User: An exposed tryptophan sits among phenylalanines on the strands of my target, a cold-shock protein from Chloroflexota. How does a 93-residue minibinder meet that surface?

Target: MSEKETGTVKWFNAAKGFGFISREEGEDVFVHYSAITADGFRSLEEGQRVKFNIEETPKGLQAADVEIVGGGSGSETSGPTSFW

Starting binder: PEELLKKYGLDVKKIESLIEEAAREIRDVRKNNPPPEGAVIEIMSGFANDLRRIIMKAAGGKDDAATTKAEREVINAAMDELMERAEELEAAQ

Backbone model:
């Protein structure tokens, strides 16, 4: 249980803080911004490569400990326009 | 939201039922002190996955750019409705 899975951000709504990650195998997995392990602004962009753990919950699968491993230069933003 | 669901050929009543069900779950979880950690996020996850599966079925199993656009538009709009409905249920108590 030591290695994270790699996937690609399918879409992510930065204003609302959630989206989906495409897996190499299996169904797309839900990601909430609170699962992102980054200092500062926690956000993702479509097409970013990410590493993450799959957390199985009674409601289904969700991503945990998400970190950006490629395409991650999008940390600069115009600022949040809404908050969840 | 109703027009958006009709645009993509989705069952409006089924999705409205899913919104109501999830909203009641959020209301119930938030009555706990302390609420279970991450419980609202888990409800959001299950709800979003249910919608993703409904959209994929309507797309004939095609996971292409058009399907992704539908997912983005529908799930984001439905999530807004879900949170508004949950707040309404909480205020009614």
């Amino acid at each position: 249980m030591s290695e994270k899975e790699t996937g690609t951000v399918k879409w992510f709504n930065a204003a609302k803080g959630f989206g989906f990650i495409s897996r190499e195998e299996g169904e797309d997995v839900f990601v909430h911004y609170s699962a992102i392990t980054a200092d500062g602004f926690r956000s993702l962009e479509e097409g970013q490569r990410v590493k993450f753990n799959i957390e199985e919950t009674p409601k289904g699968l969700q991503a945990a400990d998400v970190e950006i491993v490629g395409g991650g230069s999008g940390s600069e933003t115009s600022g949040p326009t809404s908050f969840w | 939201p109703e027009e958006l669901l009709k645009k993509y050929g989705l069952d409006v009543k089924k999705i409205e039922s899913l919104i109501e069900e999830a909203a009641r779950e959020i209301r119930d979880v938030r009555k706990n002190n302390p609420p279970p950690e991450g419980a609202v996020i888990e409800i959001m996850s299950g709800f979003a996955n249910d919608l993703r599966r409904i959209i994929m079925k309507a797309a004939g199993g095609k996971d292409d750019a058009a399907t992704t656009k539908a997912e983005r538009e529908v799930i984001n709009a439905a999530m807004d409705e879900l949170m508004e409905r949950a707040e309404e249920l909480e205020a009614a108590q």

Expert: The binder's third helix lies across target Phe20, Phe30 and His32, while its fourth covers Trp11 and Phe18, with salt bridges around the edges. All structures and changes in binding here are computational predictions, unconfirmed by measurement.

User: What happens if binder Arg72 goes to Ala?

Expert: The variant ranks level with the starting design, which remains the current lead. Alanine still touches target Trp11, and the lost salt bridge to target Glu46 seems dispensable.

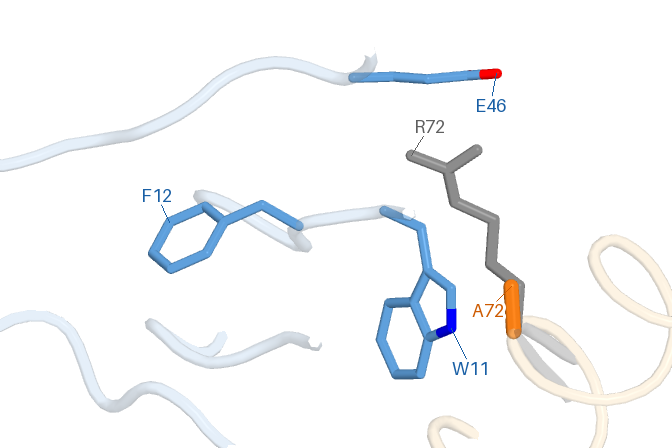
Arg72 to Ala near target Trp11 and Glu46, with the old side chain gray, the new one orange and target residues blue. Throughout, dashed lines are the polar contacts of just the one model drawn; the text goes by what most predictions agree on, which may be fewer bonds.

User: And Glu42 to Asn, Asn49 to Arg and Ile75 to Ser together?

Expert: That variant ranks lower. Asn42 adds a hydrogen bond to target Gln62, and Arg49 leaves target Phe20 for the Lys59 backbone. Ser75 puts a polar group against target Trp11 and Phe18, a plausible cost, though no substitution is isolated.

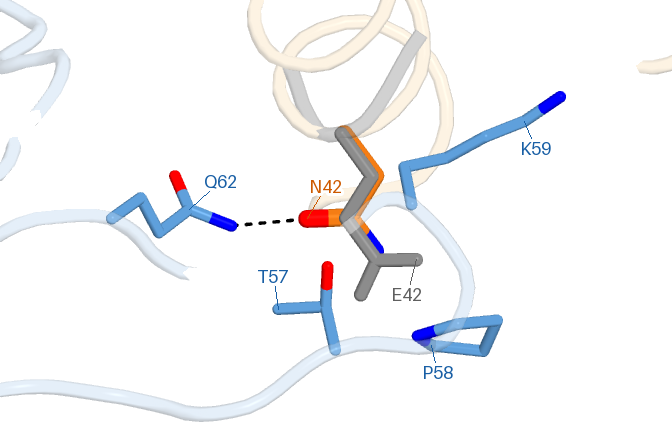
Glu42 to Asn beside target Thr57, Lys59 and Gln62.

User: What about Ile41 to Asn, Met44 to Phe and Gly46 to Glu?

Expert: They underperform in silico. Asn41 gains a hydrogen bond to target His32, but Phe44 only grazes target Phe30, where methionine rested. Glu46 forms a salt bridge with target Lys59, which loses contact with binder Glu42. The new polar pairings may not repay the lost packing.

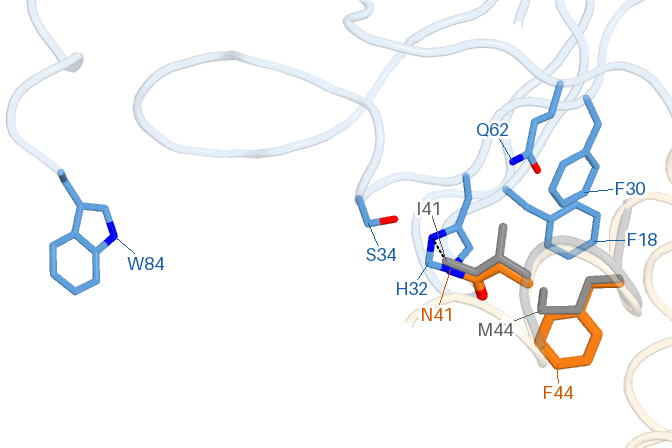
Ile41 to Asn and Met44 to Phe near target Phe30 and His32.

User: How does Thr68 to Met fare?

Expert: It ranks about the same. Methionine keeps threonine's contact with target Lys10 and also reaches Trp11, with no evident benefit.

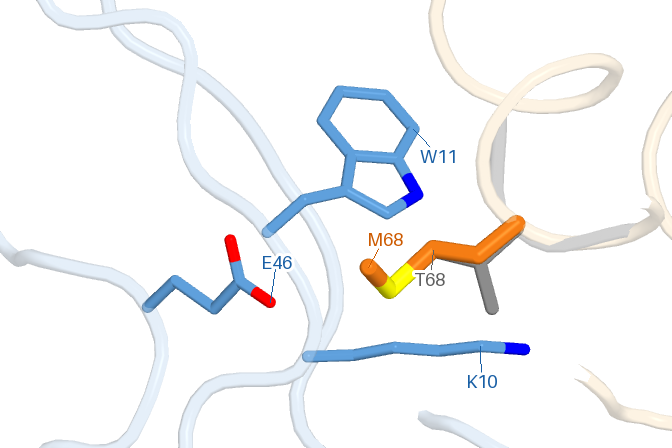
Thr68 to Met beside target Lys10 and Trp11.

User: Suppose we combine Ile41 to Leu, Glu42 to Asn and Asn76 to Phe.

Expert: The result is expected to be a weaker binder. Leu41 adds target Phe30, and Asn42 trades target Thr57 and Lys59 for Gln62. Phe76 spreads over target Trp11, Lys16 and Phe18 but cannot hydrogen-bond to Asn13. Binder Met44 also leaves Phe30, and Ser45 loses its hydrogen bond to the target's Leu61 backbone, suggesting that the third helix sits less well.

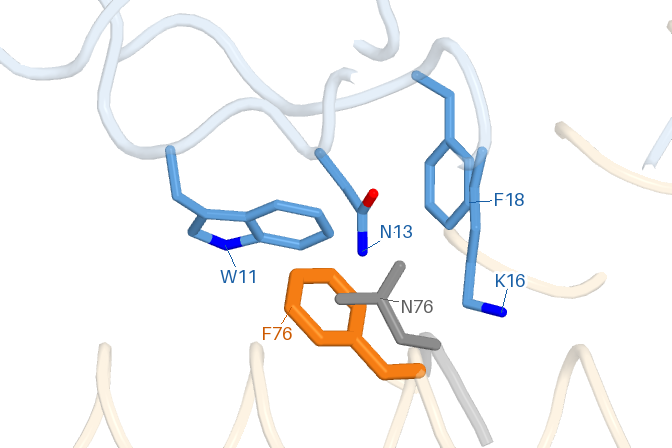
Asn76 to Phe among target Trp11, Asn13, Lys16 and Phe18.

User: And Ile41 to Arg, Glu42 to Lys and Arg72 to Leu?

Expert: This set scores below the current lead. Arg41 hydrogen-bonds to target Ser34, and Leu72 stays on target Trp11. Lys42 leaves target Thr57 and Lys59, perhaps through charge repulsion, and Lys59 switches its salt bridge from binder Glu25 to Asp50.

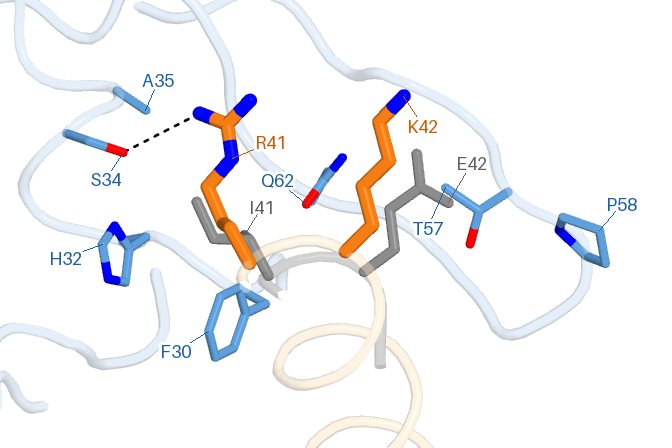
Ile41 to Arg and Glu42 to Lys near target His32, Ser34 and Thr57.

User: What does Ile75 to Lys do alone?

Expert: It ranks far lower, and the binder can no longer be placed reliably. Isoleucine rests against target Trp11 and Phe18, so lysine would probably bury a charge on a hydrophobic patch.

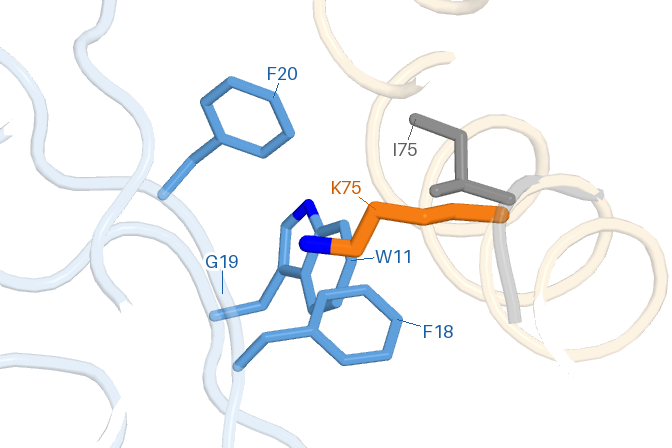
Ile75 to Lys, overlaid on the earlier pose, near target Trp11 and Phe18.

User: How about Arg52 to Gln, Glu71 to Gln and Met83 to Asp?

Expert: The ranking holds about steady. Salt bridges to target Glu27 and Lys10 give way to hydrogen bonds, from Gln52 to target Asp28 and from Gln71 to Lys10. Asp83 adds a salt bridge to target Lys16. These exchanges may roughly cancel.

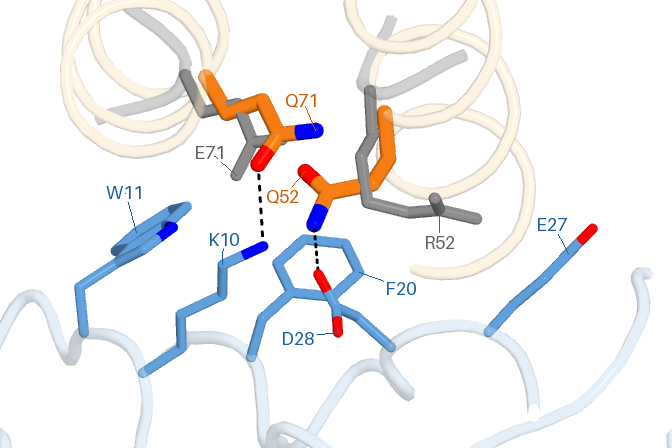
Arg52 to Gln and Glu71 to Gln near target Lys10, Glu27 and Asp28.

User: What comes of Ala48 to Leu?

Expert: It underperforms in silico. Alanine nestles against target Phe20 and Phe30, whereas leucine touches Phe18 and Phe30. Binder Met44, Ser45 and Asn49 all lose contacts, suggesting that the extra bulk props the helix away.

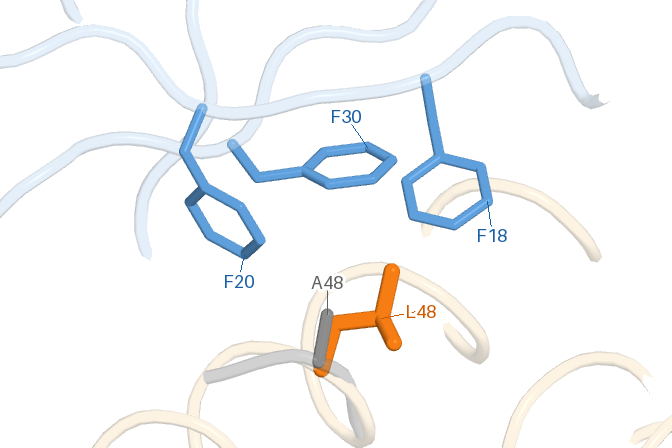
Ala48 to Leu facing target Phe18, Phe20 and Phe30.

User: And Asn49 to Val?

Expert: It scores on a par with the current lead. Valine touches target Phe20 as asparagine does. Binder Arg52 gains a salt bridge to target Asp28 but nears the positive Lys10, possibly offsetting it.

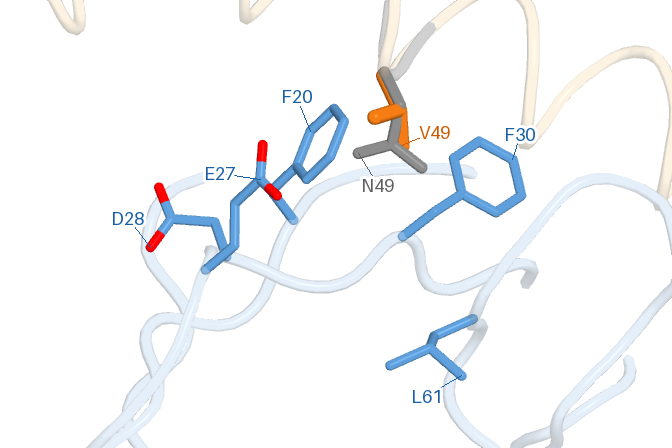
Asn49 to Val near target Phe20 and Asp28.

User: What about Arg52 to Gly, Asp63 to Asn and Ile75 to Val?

···

▶ [Try it] All of the material above should be copied exactly, minus the pictures.

▶ [Task result]
User: An exposed tryptophan sits among phenylalanines on the strands of my target, a cold-shock protein from Chloroflexota. How does a 93-residue minibinder meet that surface?

Target: MSEKETGTVKWFNAAKGFGFISREEGEDVFVHYSAITADGFRSLEEGQRVKFNIEETPKGLQAADVEIVGGGSGSETSGPTSFW

Starting binder: PEELLKKYGLDVKKIESLIEEAAREIRDVRKNNPPPEGAVIEIMSGFANDLRRIIMKAAGGKDDAATTKAEREVINAAMDELMERAEELEAAQ

Backbone model:
């Protein structure tokens, strides 16, 4: 249980803080911004490569400990326009 | 939201039922002190996955750019409705 899975951000709504990650195998997995392990602004962009753990919950699968491993230069933003 | 669901050929009543069900779950979880950690996020996850599966079925199993656009538009709009409905249920108590 030591290695994270790699996937690609399918879409992510930065204003609302959630989206989906495409897996190499299996169904797309839900990601909430609170699962992102980054200092500062926690956000993702479509097409970013990410590493993450799959957390199985009674409601289904969700991503945990998400970190950006490629395409991650999008940390600069115009600022949040809404908050969840 | 109703027009958006009709645009993509989705069952409006089924999705409205899913919104109501999830909203009641959020209301119930938030009555706990302390609420279970991450419980609202888990409800959001299950709800979003249910919608993703409904959209994929309507797309004939095609996971292409058009399907992704539908997912983005529908799930984001439905999530807004879900949170508004949950707040309404909480205020009614």
């Amino acid at each position: 249980m030591s290695e994270k899975e790699t996937g690609t951000v399918k879409w992510f709504n930065a204003a609302k803080g959630f989206g989906f990650i495409s897996r190499e195998e299996g169904e797309d997995v839900f990601v909430h911004y609170s699962a992102i392990t980054a200092d500062g602004f926690r956000s993702l962009e479509e097409g970013q490569r990410v590493k993450f753990n799959i957390e199985e919950t009674p409601k289904g699968l969700q991503a945990a400990d998400v970190e950006i491993v490629g395409g991650g230069s999008g940390s600069e933003t115009s600022g949040p326009t809404s908050f969840w | 939201p109703e027009e958006l669901l009709k645009k993509y050929g989705l069952d409006v009543k089924k999705i409205e039922s899913l919104i109501e069900e999830a909203a009641r779950e959020i209301r119930d979880v938030r009555k706990n002190n302390p609420p279970p950690e991450g419980a609202v996020i888990e409800i959001m996850s299950g709800f979003a996955n249910d919608l993703r599966r409904i959209i994929m079925k309507a797309a004939g199993g095609k996971d292409d750019a058009a399907t992704t656009k539908a997912e983005r538009e529908v799930i984001n709009a439905a999530m807004d409705e879900l949170m508004e409905r949950a707040e309404e249920l909480e205020a009614a108590q």

Expert: The binder's third helix lies across target Phe20, Phe30 and His32, while its fourth covers Trp11 and Phe18, with salt bridges around the edges. All structures and changes in binding here are computational predictions, unconfirmed by measurement.

User: What happens if binder Arg72 goes to Ala?

Expert: The variant ranks level with the starting design, which remains the current lead. Alanine still touches target Trp11, and the lost salt bridge to target Glu46 seems dispensable.

Arg72 to Ala near target Trp11 and Glu46, with the old side chain gray, the new one orange and target residues blue. Throughout, dashed lines are the polar contacts of just the one model drawn; the text goes by what most predictions agree on, which may be fewer bonds.

User: And Glu42 to Asn, Asn49 to Arg and Ile75 to Ser together?

Expert: That variant ranks lower. Asn42 adds a hydrogen bond to target Gln62, and Arg49 leaves target Phe20 for the Lys59 backbone. Ser75 puts a polar group against target Trp11 and Phe18, a plausible cost, though no substitution is isolated.

Glu42 to Asn beside target Thr57, Lys59 and Gln62.

User: What about Ile41 to Asn, Met44 to Phe and Gly46 to Glu?

Expert: They underperform in silico. Asn41 gains a hydrogen bond to target His32, but Phe44 only grazes target Phe30, where methionine rested. Glu46 forms a salt bridge with target Lys59, which loses contact with binder Glu42. The new polar pairings may not repay the lost packing.

Ile41 to Asn and Met44 to Phe near target Phe30 and His32.

User: How does Thr68 to Met fare?

Expert: It ranks about the same. Methionine keeps threonine's contact with target Lys10 and also reaches Trp11, with no evident benefit.

Thr68 to Met beside target Lys10 and Trp11.

User: Suppose we combine Ile41 to Leu, Glu42 to Asn and Asn76 to Phe.

Expert: The result is expected to be a weaker binder. Leu41 adds target Phe30, and Asn42 trades target Thr57 and Lys59 for Gln62. Phe76 spreads over target Trp11, Lys16 and Phe18 but cannot hydrogen-bond to Asn13. Binder Met44 also leaves Phe30, and Ser45 loses its hydrogen bond to the target's Leu61 backbone, suggesting that the third helix sits less well.

Asn76 to Phe among target Trp11, Asn13, Lys16 and Phe18.

User: And Ile41 to Arg, Glu42 to Lys and Arg72 to Leu?

Expert: This set scores below the current lead. Arg41 hydrogen-bonds to target Ser34, and Leu72 stays on target Trp11. Lys42 leaves target Thr57 and Lys59, perhaps through charge repulsion, and Lys59 switches its salt bridge from binder Glu25 to Asp50.

Ile41 to Arg and Glu42 to Lys near target His32, Ser34 and Thr57.

User: What does Ile75 to Lys do alone?

Expert: It ranks far lower, and the binder can no longer be placed reliably. Isoleucine rests against target Trp11 and Phe18, so lysine would probably bury a charge on a hydrophobic patch.

Ile75 to Lys, overlaid on the earlier pose, near target Trp11 and Phe18.

User: How about Arg52 to Gln, Glu71 to Gln and Met83 to Asp?

Expert: The ranking holds about steady. Salt bridges to target Glu27 and Lys10 give way to hydrogen bonds, from Gln52 to target Asp28 and from Gln71 to Lys10. Asp83 adds a salt bridge to target Lys16. These exchanges may roughly cancel.

Arg52 to Gln and Glu71 to Gln near target Lys10, Glu27 and Asp28.

User: What comes of Ala48 to Leu?

Expert: It underperforms in silico. Alanine nestles against target Phe20 and Phe30, whereas leucine touches Phe18 and Phe30. Binder Met44, Ser45 and Asn49 all lose contacts, suggesting that the extra bulk props the helix away.

Ala48 to Leu facing target Phe18, Phe20 and Phe30.

User: And Asn49 to Val?

Expert: It scores on a par with the current lead. Valine touches target Phe20 as asparagine does. Binder Arg52 gains a salt bridge to target Asp28 but nears the positive Lys10, possibly offsetting it.

Asn49 to Val near target Phe20 and Asp28.

User: What about Arg52 to Gly, Asp63 to Asn and Ile75 to Val?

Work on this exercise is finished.